Simulation results show that the proposed model significantly enhances both economic performance and risk control. Compared with the benchmark without CVaR and arbitrage design, the expected revenue increases by CNY 340.67, the CVaR improves by CNY 420.74, and the minimum scenario revenue rises by CNY 563.95. When the initial SOC is optimized to 0.1, the expected revenue is CNY 189.08 and CNY 310.66 higher than those with SOC values of 0.5 and 0.9, respectively. Under different confidence levels, raising the level from 0.8 to 0.95 leads to a CVaR increase of CNY 739.96 and a minimum revenue gain of CNY 1599.73, at the cost of CNY 681.42 in expected revenue, reflecting a clear trade-off between risk and return. In addition, increasing the number of clusters from 5 to 10 improves both CVaR and expected revenue, while further increasing to 15 results in only a slight revenue gain (CNY 145.89) but a decline in CVaR by CNY 132.49, indicating diminishing returns and potential overfitting.

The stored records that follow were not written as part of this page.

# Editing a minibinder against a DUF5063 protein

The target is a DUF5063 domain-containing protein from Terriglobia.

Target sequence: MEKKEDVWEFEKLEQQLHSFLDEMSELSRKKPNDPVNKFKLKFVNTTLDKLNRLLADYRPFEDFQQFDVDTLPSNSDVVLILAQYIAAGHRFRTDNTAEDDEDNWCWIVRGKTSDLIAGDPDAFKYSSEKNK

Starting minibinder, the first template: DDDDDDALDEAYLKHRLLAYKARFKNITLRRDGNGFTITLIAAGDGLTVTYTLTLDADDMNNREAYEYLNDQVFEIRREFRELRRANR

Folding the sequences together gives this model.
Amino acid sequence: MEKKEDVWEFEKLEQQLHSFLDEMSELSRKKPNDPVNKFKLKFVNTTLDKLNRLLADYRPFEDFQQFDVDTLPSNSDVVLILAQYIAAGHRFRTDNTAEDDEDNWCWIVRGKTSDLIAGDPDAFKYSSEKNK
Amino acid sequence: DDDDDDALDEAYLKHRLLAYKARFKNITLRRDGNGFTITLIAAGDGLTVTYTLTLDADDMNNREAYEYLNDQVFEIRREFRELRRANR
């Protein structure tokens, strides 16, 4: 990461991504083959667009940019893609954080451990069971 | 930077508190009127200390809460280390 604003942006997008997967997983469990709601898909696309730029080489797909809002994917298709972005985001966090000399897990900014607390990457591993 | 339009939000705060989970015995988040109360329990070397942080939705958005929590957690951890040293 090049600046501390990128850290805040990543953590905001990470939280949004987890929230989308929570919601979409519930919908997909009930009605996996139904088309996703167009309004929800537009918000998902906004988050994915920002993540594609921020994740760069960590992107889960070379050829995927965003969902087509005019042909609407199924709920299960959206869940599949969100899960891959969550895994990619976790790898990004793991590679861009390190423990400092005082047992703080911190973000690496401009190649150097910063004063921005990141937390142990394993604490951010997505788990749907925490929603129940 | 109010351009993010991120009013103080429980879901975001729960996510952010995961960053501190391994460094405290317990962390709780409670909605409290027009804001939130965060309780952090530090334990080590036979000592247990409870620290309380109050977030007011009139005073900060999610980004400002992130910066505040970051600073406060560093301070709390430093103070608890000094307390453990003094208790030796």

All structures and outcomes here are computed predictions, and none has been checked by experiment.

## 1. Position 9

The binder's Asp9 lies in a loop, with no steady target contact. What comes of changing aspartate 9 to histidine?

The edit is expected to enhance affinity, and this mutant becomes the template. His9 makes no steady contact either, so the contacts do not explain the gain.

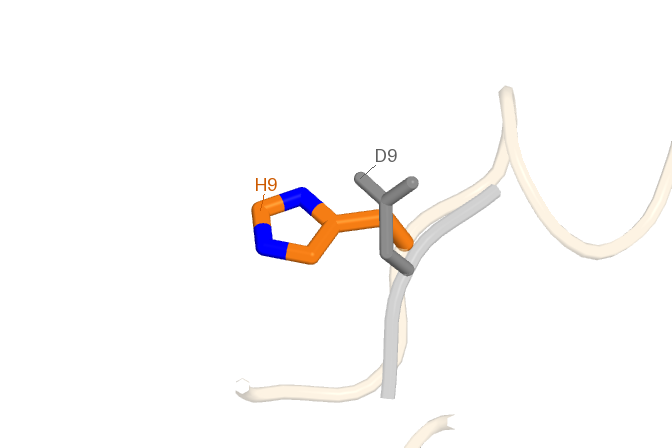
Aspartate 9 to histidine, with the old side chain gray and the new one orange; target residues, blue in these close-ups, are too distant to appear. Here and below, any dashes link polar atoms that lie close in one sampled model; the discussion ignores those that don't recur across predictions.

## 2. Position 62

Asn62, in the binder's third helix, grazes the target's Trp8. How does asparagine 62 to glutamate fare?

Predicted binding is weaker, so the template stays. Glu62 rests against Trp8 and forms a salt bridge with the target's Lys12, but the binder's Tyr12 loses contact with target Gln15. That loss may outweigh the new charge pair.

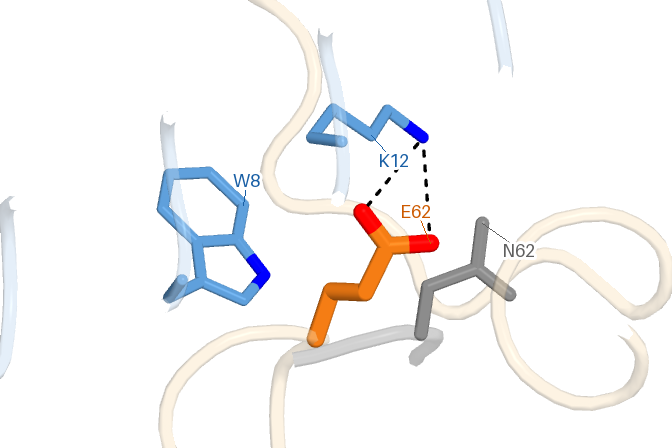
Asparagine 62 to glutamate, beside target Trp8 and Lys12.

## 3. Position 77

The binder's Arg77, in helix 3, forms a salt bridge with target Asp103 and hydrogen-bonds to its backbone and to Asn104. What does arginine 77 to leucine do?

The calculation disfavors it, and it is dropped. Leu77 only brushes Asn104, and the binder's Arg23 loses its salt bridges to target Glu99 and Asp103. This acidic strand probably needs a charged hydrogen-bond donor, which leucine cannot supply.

Although the proposed model improves the economic efficiency and robustness of the wind/storage system, it primarily focuses on day-ahead scheduling and does not fully capture the dynamic response capabilities required during real-time operation. This limitation may affect its adaptability under highly volatile conditions. Future work will aim to incorporate real-time dispatch mechanisms to enhance the responsiveness and practical applicability of the proposed approach.